Received 28 August 2017; Accepted 13 November 2017; Published 6 December 2017

Academic Editor: Ricardo Perera

Copyright © 2017 Dmitriy Konovalov et al. This is an open access article distributed under the Creative Commons Attribution License, which permits unrestricted use, distribution, and reproduction in any medium, provided the original work is properly cited.
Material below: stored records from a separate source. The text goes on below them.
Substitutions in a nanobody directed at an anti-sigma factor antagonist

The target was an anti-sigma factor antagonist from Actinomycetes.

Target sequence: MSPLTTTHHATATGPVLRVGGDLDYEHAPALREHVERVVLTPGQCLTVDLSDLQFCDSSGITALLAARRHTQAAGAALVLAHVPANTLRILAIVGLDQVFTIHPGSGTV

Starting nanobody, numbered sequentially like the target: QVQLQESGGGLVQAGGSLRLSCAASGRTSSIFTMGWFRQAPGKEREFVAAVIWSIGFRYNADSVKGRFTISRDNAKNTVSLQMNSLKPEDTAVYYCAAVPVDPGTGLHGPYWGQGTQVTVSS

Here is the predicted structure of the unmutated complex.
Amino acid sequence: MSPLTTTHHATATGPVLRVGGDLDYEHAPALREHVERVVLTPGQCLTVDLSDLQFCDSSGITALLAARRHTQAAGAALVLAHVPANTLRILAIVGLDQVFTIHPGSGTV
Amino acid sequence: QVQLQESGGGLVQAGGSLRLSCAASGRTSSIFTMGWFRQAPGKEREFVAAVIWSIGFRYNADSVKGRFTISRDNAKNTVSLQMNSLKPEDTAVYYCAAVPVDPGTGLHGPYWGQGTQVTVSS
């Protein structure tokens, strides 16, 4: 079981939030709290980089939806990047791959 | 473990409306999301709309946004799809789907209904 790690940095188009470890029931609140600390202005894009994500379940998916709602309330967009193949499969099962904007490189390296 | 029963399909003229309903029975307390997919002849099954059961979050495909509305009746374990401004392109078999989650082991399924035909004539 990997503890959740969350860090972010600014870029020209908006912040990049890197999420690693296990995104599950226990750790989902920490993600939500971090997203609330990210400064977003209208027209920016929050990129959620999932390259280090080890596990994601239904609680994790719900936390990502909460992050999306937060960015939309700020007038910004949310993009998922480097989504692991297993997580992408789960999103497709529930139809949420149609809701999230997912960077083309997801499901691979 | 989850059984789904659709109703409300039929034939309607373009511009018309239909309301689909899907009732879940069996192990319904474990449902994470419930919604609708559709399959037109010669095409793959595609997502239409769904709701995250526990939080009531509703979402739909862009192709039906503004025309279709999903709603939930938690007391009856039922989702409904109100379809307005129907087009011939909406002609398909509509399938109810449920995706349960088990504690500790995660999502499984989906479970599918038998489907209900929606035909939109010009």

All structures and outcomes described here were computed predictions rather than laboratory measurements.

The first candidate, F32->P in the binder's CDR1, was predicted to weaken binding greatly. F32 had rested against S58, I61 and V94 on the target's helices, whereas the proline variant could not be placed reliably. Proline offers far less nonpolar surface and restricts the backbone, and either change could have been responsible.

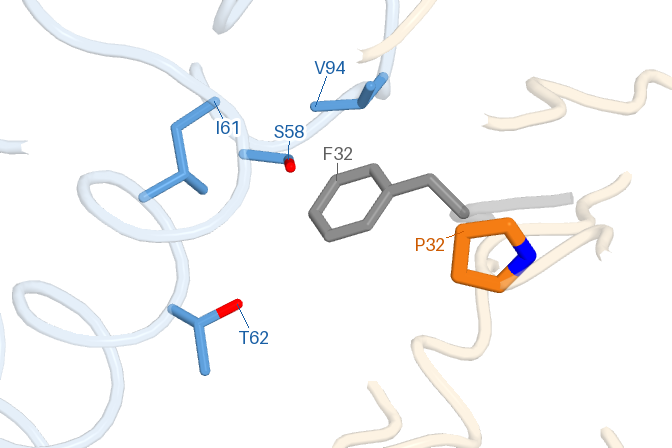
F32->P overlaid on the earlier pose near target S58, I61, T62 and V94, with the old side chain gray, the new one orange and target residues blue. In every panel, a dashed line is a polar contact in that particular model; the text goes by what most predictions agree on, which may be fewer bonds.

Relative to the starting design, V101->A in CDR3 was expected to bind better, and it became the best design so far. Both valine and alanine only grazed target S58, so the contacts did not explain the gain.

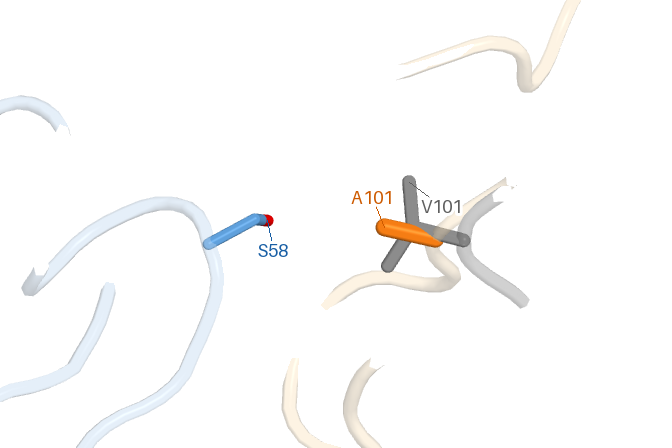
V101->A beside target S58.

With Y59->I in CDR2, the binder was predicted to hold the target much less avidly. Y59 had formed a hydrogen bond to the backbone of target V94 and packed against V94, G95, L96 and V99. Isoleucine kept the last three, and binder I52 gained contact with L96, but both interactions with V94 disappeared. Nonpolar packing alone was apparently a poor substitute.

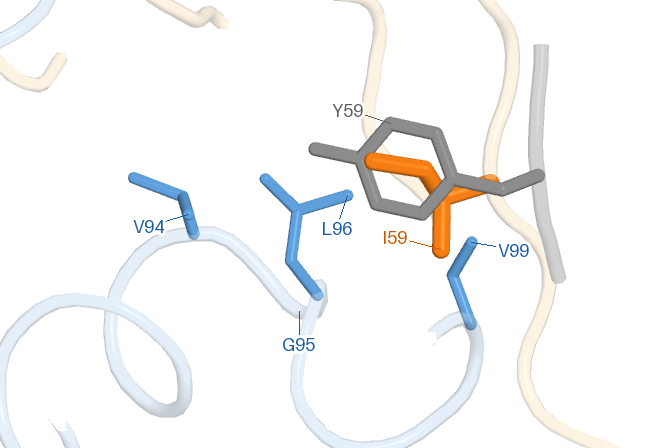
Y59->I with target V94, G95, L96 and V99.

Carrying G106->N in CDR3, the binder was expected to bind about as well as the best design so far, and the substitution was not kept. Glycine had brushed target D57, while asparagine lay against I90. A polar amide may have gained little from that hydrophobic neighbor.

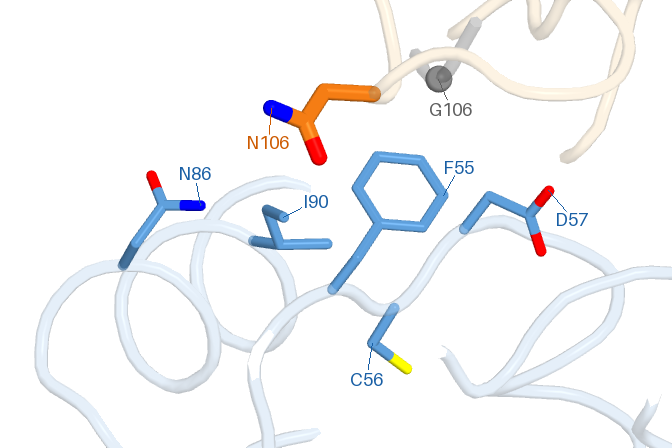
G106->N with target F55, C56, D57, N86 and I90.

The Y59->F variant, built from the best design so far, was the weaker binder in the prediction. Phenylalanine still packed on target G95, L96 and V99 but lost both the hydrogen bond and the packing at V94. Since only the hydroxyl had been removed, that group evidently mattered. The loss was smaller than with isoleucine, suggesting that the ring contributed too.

Modern high-performance computing systems allow us to explore and implement new technologies and mathematical modeling algorithms into industrial software systems of engineering analysis. For a long time the finite element method (FEM) was considered as the basic approach to mathematical simulation of elasticity theory problems; it provided the problems solution within an engineering error. However, modern high-tech equipment allows us to implement design solutions with a high enough accuracy, which requires more sophisticated approaches within the mathematical simulation of elasticity problems in industrial packages of engineering analysis. One of such approaches is the spectral element method (SEM). The implementation of SEM in a CAE system for the solution of elasticity problems is considered. An important feature of the proposed variant of SEM implementation is a support of hybrid curvilinear meshes. The main advantages of SEM over the FEM are discussed. The shape functions for different classes of spectral elements are written. Some results of computations are given for model problems that have analytical solutions. The results show the better accuracy of SEM in comparison with FEM for the same meshes.